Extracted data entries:

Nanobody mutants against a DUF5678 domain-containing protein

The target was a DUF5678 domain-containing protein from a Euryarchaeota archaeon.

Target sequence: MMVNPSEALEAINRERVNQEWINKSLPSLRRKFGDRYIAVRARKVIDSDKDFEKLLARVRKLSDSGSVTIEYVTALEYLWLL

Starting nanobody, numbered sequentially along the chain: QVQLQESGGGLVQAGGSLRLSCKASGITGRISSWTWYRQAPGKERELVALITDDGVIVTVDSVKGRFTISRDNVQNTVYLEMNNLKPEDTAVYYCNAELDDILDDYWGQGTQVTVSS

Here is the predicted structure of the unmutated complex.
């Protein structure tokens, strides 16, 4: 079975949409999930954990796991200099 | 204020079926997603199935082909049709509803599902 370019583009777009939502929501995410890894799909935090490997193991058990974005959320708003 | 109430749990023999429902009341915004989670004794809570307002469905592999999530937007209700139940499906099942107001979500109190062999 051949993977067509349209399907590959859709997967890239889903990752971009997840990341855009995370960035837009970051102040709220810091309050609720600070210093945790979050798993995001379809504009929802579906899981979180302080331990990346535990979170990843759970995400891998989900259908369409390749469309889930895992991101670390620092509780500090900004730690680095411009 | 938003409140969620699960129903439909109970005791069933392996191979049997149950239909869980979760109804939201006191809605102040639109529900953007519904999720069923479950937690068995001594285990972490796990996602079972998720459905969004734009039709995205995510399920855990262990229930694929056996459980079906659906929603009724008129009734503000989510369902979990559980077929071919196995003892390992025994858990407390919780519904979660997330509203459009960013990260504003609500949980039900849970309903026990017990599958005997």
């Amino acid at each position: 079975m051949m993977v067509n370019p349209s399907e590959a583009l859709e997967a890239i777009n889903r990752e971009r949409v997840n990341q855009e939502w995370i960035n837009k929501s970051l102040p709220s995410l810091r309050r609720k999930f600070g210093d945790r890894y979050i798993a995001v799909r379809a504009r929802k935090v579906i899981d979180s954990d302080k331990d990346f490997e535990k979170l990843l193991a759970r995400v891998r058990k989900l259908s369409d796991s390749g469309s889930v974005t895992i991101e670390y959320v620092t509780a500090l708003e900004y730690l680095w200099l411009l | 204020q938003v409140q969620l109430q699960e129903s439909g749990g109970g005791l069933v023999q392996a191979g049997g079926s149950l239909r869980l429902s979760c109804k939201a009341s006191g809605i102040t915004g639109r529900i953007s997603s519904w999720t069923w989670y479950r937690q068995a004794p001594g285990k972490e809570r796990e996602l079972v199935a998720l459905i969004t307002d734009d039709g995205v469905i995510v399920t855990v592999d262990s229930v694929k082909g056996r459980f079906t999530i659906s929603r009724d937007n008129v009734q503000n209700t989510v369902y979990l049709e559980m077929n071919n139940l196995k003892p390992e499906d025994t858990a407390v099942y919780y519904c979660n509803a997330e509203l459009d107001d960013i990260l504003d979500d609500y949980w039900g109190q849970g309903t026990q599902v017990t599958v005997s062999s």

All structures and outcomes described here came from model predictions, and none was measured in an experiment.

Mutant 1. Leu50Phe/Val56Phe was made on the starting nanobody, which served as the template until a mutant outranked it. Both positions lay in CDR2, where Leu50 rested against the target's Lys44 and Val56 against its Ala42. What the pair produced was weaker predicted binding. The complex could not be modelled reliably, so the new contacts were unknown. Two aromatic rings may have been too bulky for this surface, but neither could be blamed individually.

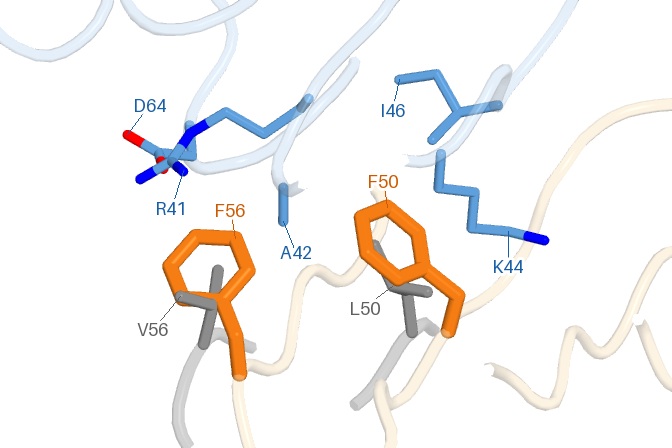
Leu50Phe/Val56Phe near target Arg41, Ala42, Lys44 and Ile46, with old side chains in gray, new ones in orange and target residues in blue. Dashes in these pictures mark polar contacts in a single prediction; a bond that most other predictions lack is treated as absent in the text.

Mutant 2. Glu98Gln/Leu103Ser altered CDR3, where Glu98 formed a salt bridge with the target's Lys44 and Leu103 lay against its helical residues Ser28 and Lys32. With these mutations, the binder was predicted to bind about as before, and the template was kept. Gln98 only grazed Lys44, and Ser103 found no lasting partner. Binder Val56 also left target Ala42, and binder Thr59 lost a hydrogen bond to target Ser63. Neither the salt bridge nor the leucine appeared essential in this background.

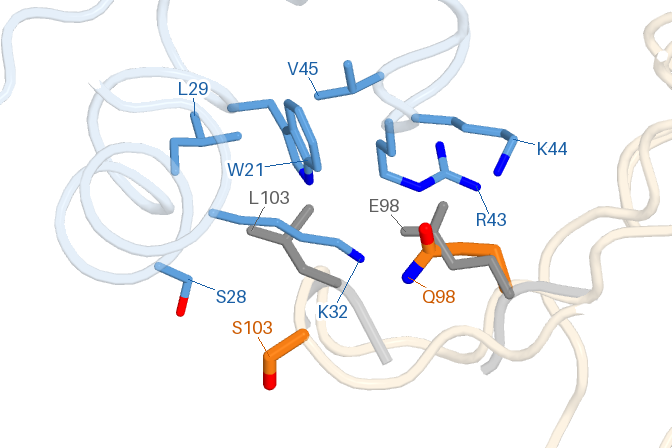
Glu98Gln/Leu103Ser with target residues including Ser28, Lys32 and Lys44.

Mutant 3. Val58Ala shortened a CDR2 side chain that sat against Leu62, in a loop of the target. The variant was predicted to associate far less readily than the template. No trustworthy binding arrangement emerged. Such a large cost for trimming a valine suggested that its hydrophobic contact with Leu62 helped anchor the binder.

◆ ASSIGNMENT
Go back to the lines above and output, exactly as they stand, the ones from the line containing "All structures and" to the line containing "Leu50Phe/Val56Phe near target". Leave all pictures behind.

◆ ANSWER FOR THE TASK
All structures and outcomes described here came from model predictions, and none was measured in an experiment.

Mutant 1. Leu50Phe/Val56Phe was made on the starting nanobody, which served as the template until a mutant outranked it. Both positions lay in CDR2, where Leu50 rested against the target's Lys44 and Val56 against its Ala42. What the pair produced was weaker predicted binding. The complex could not be modelled reliably, so the new contacts were unknown. Two aromatic rings may have been too bulky for this surface, but neither could be blamed individually.

Leu50Phe/Val56Phe near target Arg41, Ala42, Lys44 and Ile46, with old side chains in gray, new ones in orange and target residues in blue. Dashes in these pictures mark polar contacts in a single prediction; a bond that most other predictions lack is treated as absent in the text.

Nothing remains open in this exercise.